Still Image Quality:
As is evident, imaging quality has absolutely tanked. It doesn’t matter if you are shooting at 8 MP or 23 MP – any wide landscape images will be smudged yet still grainy. While close-ups are still decent in the day (sufficient for Facebook sharing), the situation just gets worse at night. Lens flare and noise is rampant across the images, and the noise reduction failing at trying to salvage a useable image from it. What’s more, Superior Auto gets decidedly un-superior when the light falls, being unable to meter accurately for majority of the images.
Day (1080p, 60 FPS):
Night (1080p, 60 FPS):
In the day, the 4K video quality is absolutely top notch, rivaling some compact cameras. Fine detail is present and clear, colours are accurately reproduced and the sound recording is also great. The only thing that’s not great is the 30 FPS limitation, but then no smartphone has it yet, so that’s not Sony’s fault. Switch to 1080p, though, and video quality takes a massive hit. While it is true that you are shooting at quarter resolution compared to 4K, the lack of fine detail is absolutely astounding and reminds me of my 2012 Galaxy SII instead. The 60 FPS is a very nice inclusion, nonetheless, and colours and sound are still accurately captured.
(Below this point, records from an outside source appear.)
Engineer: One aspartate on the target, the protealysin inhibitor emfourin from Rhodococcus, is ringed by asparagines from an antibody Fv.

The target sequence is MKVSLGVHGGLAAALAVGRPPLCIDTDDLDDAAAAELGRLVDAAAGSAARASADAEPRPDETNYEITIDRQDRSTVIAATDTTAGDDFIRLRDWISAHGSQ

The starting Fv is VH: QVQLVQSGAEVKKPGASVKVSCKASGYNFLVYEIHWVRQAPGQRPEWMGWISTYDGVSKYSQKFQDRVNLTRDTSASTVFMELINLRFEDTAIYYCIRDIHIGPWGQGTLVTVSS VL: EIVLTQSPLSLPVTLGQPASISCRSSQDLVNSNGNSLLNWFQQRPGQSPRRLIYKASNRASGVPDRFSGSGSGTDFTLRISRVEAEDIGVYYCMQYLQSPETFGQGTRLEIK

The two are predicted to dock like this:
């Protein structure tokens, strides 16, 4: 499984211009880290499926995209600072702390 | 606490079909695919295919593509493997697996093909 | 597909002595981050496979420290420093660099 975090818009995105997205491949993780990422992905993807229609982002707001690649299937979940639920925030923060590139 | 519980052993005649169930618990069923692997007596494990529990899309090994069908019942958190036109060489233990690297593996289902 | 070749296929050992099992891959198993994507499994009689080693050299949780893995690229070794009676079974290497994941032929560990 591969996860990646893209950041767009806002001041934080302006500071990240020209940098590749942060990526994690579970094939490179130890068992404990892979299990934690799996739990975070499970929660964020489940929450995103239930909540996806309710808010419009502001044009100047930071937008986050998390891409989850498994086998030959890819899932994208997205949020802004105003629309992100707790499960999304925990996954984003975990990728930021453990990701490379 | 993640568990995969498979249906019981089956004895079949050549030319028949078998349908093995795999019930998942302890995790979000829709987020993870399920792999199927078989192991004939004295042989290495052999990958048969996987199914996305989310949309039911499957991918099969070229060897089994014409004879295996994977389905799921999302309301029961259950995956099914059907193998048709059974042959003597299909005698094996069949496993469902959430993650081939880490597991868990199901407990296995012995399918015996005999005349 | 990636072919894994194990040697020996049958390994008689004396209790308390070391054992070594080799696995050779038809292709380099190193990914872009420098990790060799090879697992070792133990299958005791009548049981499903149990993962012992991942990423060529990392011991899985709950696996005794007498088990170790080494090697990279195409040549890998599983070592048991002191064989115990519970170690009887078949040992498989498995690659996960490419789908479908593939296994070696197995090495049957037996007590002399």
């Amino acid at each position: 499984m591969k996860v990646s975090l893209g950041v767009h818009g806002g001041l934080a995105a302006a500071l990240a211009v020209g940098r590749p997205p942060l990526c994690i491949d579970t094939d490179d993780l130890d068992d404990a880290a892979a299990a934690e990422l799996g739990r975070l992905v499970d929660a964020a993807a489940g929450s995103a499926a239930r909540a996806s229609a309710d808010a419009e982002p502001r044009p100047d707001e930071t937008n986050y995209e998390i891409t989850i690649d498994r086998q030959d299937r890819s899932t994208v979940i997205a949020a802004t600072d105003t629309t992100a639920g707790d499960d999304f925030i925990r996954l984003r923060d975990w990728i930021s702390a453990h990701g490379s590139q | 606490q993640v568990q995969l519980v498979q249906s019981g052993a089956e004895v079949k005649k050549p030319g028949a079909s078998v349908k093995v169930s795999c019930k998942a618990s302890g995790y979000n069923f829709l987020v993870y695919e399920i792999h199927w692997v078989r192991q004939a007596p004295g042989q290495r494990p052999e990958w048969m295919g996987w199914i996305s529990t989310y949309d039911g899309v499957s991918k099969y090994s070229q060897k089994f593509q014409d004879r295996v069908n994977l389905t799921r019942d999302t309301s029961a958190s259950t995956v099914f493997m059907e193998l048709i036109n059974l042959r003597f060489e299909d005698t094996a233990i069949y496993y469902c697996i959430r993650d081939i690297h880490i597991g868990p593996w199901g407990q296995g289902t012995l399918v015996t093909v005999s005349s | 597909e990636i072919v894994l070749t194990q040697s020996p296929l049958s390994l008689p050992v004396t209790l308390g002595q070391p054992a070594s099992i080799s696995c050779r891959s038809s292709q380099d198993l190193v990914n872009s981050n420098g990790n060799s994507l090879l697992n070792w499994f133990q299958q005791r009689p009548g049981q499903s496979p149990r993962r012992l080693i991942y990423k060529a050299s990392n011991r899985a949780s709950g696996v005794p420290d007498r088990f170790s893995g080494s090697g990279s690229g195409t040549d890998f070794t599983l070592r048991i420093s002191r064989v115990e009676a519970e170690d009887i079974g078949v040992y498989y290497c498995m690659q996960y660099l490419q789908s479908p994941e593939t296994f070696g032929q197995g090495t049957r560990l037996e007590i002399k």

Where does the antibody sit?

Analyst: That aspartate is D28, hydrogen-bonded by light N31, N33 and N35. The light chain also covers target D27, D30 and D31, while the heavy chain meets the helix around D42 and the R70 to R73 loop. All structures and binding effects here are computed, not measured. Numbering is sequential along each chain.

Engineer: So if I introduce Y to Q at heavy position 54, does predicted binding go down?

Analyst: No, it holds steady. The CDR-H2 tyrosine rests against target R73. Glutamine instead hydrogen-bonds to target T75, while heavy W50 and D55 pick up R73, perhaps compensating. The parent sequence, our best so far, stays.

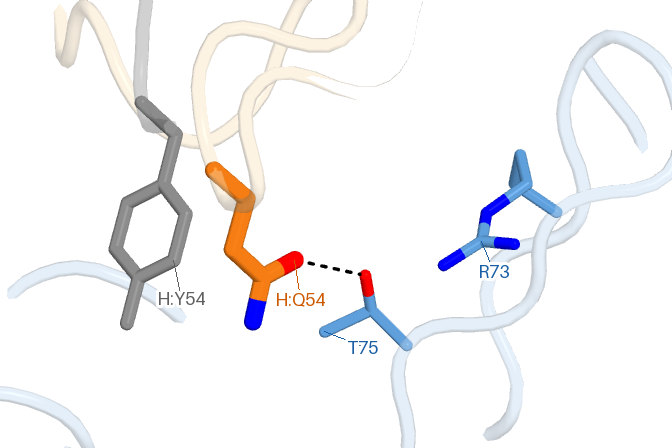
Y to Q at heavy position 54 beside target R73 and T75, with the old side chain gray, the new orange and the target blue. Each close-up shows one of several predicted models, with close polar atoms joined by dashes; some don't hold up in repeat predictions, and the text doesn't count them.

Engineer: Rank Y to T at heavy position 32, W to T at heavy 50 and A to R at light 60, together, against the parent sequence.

At night though, the story is flipped on its head. There are simply too many pixels in the 4K recording to give a clean image, and as a result, there is an egregious amount of noise all across the video. Lens flare is also very pronounced at this resolution. Switching modes back to 1080p, 60 FPS gives you a much better video. The video recording is clean (free of noise), and you get to enjoy the smoother 60 FPS. The only downside is that there is an increased flickering brought about by the streetlamps when shooting at 60 FPS which the Z5 Premium could not correct.
What I did find annoying was that if recording in the day (especially due to the hot sun), recording video even at 1080p, 60 FPS generated so much heat that the camera could only record a minute and 48 seconds of footage before it had to shut down the app. 4K video fares even worse in the day depending on ambient conditions. The situation is somewhat mitigated at night, but it is still very disappointing to still see this error pop up more than a year after Sony introduced 4K video recording in their phones.
At $1098, you’re going to seriously wonder whether the Z5 Premium is actually worth the money. The famed 2-day Sony battery life last barely three-quarters of one day, the design is very good looking but does not work well in the hand, and the camera quality is the worst compared to rival devices. So why then would you purchase a Z5 Premium? Those who will want this smartphone will be those who aren’t on their phones all the time and can do with the short battery life. Those who want a large display, combined with the arguably good looks of the phone and its waterproofing (and the ability to brag about the 4K display) will find this device more than adequate for their needs.
If you’re like me, however, and absolutely need your device to keep itself powered throughout the day (or for 2 weeks in BMT), you’re honestly better off with Sony’s own Z5 instead. Of note is the fact that both devices share the camera, so if you are looking for the best camera available now, the LG G4 is your best bet. But if you’re a display snob or find the Z5 Premium’s display far too reflective under the sun, the Samsung Galaxy S6 will be your best bet.
So what do you think of the Z5 Premium. P for Perfect, or P for Poor?